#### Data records
---+---

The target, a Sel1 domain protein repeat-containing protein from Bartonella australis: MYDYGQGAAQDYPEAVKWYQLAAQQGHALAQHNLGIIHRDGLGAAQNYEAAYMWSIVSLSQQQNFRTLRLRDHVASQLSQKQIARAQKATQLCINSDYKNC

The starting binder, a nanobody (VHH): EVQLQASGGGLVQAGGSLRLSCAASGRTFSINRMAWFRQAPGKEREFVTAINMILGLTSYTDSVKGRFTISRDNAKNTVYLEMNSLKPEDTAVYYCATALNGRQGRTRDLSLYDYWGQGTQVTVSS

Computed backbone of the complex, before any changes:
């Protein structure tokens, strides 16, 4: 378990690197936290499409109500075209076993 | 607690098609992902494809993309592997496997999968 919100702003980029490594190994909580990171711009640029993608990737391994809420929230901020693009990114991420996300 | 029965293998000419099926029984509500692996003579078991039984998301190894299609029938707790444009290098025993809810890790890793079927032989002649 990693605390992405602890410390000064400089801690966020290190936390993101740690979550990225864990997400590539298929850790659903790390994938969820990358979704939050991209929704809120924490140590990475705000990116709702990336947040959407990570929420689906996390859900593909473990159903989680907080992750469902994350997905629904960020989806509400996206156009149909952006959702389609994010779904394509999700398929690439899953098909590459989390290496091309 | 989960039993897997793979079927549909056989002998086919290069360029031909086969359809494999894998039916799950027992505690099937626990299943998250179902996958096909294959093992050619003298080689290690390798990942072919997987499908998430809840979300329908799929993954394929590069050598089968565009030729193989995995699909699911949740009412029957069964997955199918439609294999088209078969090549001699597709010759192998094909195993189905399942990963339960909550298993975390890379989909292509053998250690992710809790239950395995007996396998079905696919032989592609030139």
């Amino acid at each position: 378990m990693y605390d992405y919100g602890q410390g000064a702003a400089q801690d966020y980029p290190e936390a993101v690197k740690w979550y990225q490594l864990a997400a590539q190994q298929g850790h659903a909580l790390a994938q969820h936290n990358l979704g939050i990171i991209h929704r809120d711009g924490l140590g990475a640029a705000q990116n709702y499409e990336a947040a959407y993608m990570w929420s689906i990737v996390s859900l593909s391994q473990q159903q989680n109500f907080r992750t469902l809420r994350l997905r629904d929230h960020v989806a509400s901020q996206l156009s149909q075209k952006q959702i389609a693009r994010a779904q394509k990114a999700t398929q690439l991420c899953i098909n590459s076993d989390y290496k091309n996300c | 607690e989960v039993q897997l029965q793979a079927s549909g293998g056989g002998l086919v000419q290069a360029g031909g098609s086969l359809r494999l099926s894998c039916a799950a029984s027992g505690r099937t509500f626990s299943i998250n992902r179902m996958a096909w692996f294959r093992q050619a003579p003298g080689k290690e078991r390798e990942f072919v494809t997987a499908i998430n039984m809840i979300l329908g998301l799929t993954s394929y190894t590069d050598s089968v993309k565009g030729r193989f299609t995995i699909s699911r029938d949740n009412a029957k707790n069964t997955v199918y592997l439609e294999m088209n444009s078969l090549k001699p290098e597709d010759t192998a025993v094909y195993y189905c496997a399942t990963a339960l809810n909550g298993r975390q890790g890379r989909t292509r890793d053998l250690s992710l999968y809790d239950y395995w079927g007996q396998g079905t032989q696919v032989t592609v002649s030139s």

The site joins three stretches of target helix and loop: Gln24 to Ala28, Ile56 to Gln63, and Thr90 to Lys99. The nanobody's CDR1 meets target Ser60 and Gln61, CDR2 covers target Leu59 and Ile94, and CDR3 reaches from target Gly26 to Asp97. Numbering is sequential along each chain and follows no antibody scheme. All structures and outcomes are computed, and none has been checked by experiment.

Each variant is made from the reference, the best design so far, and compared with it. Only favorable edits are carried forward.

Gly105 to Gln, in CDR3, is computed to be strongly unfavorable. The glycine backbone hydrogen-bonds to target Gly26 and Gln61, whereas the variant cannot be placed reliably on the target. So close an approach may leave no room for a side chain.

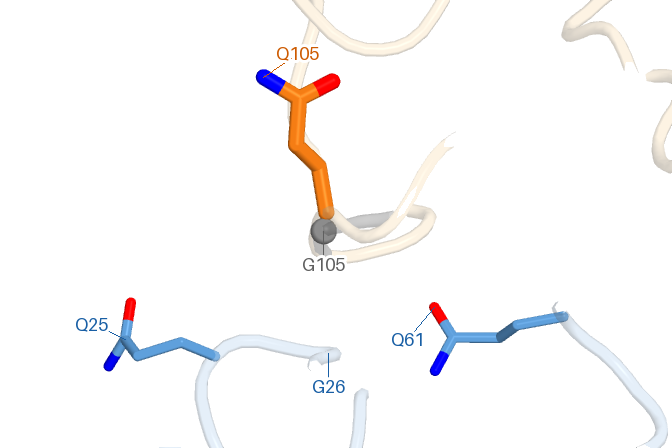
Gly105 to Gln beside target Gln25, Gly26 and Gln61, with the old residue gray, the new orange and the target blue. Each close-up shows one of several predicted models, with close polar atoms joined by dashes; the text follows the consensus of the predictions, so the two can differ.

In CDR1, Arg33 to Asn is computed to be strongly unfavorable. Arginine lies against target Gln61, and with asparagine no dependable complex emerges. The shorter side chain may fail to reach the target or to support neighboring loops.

---+---

#### Task directions
Set down exactly the lines that begin the records and continue through the line bearing "Computed backbone of"; include both ends.

#### Worked solution
The target, a Sel1 domain protein repeat-containing protein from Bartonella australis: MYDYGQGAAQDYPEAVKWYQLAAQQGHALAQHNLGIIHRDGLGAAQNYEAAYMWSIVSLSQQQNFRTLRLRDHVASQLSQKQIARAQKATQLCINSDYKNC

The starting binder, a nanobody (VHH): EVQLQASGGGLVQAGGSLRLSCAASGRTFSINRMAWFRQAPGKEREFVTAINMILGLTSYTDSVKGRFTISRDNAKNTVYLEMNSLKPEDTAVYYCATALNGRQGRTRDLSLYDYWGQGTQVTVSS

Computed backbone of the complex, before any changes:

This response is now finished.